◆ Required action ◆
Could you retype every record below exactly as it appears?
══ Extracted records
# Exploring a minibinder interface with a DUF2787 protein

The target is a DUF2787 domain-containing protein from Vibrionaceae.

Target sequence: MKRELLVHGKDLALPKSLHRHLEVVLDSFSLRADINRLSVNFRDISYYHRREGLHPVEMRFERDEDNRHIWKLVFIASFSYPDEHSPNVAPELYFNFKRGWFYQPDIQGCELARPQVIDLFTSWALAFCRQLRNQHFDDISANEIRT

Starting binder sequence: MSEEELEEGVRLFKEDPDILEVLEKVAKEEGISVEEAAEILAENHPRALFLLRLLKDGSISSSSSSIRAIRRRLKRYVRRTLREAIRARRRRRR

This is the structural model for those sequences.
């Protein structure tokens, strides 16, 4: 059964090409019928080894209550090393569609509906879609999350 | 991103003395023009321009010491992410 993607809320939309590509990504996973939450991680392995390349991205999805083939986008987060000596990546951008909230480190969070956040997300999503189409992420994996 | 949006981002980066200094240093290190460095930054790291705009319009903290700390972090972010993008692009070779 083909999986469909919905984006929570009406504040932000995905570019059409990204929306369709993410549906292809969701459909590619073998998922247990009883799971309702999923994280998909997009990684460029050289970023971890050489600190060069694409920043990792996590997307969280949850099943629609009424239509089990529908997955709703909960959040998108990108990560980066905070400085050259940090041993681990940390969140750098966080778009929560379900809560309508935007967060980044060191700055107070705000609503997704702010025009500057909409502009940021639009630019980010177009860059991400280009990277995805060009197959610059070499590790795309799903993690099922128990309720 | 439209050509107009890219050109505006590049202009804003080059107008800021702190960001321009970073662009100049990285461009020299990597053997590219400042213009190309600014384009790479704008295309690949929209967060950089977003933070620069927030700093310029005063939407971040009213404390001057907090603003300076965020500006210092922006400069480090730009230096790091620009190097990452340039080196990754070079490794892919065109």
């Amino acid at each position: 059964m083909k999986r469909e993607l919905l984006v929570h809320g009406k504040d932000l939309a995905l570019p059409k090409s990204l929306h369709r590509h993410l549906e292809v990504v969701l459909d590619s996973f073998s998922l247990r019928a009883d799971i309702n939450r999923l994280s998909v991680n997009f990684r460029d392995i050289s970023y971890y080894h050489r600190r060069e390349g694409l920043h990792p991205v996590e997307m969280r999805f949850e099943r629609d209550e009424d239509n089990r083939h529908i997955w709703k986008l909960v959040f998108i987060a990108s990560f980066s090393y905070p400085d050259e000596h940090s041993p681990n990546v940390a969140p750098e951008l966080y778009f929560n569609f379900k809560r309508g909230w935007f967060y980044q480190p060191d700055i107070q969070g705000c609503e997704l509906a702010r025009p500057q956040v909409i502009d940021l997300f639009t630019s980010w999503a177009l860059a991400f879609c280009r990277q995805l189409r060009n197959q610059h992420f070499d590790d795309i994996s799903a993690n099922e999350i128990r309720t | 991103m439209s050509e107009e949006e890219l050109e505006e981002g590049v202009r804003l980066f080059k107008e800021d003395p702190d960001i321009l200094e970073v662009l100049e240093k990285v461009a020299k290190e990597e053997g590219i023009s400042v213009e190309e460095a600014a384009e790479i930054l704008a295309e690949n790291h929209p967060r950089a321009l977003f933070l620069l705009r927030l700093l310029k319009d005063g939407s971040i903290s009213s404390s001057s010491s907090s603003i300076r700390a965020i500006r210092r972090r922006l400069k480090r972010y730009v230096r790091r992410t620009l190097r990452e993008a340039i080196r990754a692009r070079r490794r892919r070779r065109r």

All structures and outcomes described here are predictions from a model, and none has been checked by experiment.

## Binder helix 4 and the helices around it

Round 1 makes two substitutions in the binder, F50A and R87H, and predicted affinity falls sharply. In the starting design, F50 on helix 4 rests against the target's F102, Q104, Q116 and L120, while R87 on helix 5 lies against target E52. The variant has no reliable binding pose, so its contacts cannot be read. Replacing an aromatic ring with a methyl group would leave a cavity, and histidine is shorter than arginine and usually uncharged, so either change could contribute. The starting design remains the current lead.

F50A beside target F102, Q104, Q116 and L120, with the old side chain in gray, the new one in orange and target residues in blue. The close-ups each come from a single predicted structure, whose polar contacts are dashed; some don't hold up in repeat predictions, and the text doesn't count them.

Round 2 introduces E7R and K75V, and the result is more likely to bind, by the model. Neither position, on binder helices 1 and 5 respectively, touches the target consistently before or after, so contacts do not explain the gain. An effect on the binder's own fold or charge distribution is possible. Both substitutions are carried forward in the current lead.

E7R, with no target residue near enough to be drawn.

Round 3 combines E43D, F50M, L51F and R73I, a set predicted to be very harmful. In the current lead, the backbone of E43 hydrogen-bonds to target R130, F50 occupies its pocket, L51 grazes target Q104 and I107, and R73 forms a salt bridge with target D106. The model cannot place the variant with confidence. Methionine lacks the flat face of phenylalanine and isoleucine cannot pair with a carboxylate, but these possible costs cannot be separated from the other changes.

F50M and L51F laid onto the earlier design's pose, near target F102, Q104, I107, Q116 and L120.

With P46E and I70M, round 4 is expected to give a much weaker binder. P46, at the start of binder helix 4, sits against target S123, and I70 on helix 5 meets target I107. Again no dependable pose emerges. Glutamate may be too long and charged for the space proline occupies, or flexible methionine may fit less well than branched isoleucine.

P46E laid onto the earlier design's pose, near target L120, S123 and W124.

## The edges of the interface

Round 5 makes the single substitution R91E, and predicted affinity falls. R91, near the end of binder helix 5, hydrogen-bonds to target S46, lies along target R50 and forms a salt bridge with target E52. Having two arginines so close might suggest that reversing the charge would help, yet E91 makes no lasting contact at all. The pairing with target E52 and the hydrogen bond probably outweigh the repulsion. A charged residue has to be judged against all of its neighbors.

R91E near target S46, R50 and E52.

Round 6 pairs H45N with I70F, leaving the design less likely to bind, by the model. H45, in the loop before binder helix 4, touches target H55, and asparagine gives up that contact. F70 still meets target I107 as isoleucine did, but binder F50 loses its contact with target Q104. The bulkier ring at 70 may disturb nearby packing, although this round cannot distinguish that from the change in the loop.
════
◆ Response to this exercise ◆
# Exploring a minibinder interface with a DUF2787 protein

The target is a DUF2787 domain-containing protein from Vibrionaceae.

Target sequence: MKRELLVHGKDLALPKSLHRHLEVVLDSFSLRADINRLSVNFRDISYYHRREGLHPVEMRFERDEDNRHIWKLVFIASFSYPDEHSPNVAPELYFNFKRGWFYQPDIQGCELARPQVIDLFTSWALAFCRQLRNQHFDDISANEIRT

Starting binder sequence: MSEEELEEGVRLFKEDPDILEVLEKVAKEEGISVEEAAEILAENHPRALFLLRLLKDGSISSSSSSIRAIRRRLKRYVRRTLREAIRARRRRRR

This is the structural model for those sequences.
């Protein structure tokens, strides 16, 4: 059964090409019928080894209550090393569609509906879609999350 | 991103003395023009321009010491992410 993607809320939309590509990504996973939450991680392995390349991205999805083939986008987060000596990546951008909230480190969070956040997300999503189409992420994996 | 949006981002980066200094240093290190460095930054790291705009319009903290700390972090972010993008692009070779 083909999986469909919905984006929570009406504040932000995905570019059409990204929306369709993410549906292809969701459909590619073998998922247990009883799971309702999923994280998909997009990684460029050289970023971890050489600190060069694409920043990792996590997307969280949850099943629609009424239509089990529908997955709703909960959040998108990108990560980066905070400085050259940090041993681990940390969140750098966080778009929560379900809560309508935007967060980044060191700055107070705000609503997704702010025009500057909409502009940021639009630019980010177009860059991400280009990277995805060009197959610059070499590790795309799903993690099922128990309720 | 439209050509107009890219050109505006590049202009804003080059107008800021702190960001321009970073662009100049990285461009020299990597053997590219400042213009190309600014384009790479704008295309690949929209967060950089977003933070620069927030700093310029005063939407971040009213404390001057907090603003300076965020500006210092922006400069480090730009230096790091620009190097990452340039080196990754070079490794892919065109």
């Amino acid at each position: 059964m083909k999986r469909e993607l919905l984006v929570h809320g009406k504040d932000l939309a995905l570019p059409k090409s990204l929306h369709r590509h993410l549906e292809v990504v969701l459909d590619s996973f073998s998922l247990r019928a009883d799971i309702n939450r999923l994280s998909v991680n997009f990684r460029d392995i050289s970023y971890y080894h050489r600190r060069e390349g694409l920043h990792p991205v996590e997307m969280r999805f949850e099943r629609d209550e009424d239509n089990r083939h529908i997955w709703k986008l909960v959040f998108i987060a990108s990560f980066s090393y905070p400085d050259e000596h940090s041993p681990n990546v940390a969140p750098e951008l966080y778009f929560n569609f379900k809560r309508g909230w935007f967060y980044q480190p060191d700055i107070q969070g705000c609503e997704l509906a702010r025009p500057q956040v909409i502009d940021l997300f639009t630019s980010w999503a177009l860059a991400f879609c280009r990277q995805l189409r060009n197959q610059h992420f070499d590790d795309i994996s799903a993690n099922e999350i128990r309720t | 991103m439209s050509e107009e949006e890219l050109e505006e981002g590049v202009r804003l980066f080059k107008e800021d003395p702190d960001i321009l200094e970073v662009l100049e240093k990285v461009a020299k290190e990597e053997g590219i023009s400042v213009e190309e460095a600014a384009e790479i930054l704008a295309e690949n790291h929209p967060r950089a321009l977003f933070l620069l705009r927030l700093l310029k319009d005063g939407s971040i903290s009213s404390s001057s010491s907090s603003i300076r700390a965020i500006r210092r972090r922006l400069k480090r972010y730009v230096r790091r992410t620009l190097r990452e993008a340039i080196r990754a692009r070079r490794r892919r070779r065109r």

All structures and outcomes described here are predictions from a model, and none has been checked by experiment.

## Binder helix 4 and the helices around it

Round 1 makes two substitutions in the binder, F50A and R87H, and predicted affinity falls sharply. In the starting design, F50 on helix 4 rests against the target's F102, Q104, Q116 and L120, while R87 on helix 5 lies against target E52. The variant has no reliable binding pose, so its contacts cannot be read. Replacing an aromatic ring with a methyl group would leave a cavity, and histidine is shorter than arginine and usually uncharged, so either change could contribute. The starting design remains the current lead.

F50A beside target F102, Q104, Q116 and L120, with the old side chain in gray, the new one in orange and target residues in blue. The close-ups each come from a single predicted structure, whose polar contacts are dashed; some don't hold up in repeat predictions, and the text doesn't count them.

Round 2 introduces E7R and K75V, and the result is more likely to bind, by the model. Neither position, on binder helices 1 and 5 respectively, touches the target consistently before or after, so contacts do not explain the gain. An effect on the binder's own fold or charge distribution is possible. Both substitutions are carried forward in the current lead.

E7R, with no target residue near enough to be drawn.

Round 3 combines E43D, F50M, L51F and R73I, a set predicted to be very harmful. In the current lead, the backbone of E43 hydrogen-bonds to target R130, F50 occupies its pocket, L51 grazes target Q104 and I107, and R73 forms a salt bridge with target D106. The model cannot place the variant with confidence. Methionine lacks the flat face of phenylalanine and isoleucine cannot pair with a carboxylate, but these possible costs cannot be separated from the other changes.

F50M and L51F laid onto the earlier design's pose, near target F102, Q104, I107, Q116 and L120.

With P46E and I70M, round 4 is expected to give a much weaker binder. P46, at the start of binder helix 4, sits against target S123, and I70 on helix 5 meets target I107. Again no dependable pose emerges. Glutamate may be too long and charged for the space proline occupies, or flexible methionine may fit less well than branched isoleucine.

P46E laid onto the earlier design's pose, near target L120, S123 and W124.

## The edges of the interface

Round 5 makes the single substitution R91E, and predicted affinity falls. R91, near the end of binder helix 5, hydrogen-bonds to target S46, lies along target R50 and forms a salt bridge with target E52. Having two arginines so close might suggest that reversing the charge would help, yet E91 makes no lasting contact at all. The pairing with target E52 and the hydrogen bond probably outweigh the repulsion. A charged residue has to be judged against all of its neighbors.

R91E near target S46, R50 and E52.

Round 6 pairs H45N with I70F, leaving the design less likely to bind, by the model. H45, in the loop before binder helix 4, touches target H55, and asparagine gives up that contact. F70 still meets target I107 as isoleucine did, but binder F50 loses its contact with target Q104. The bulkier ring at 70 may disturb nearby packing, although this round cannot distinguish that from the change in the loop.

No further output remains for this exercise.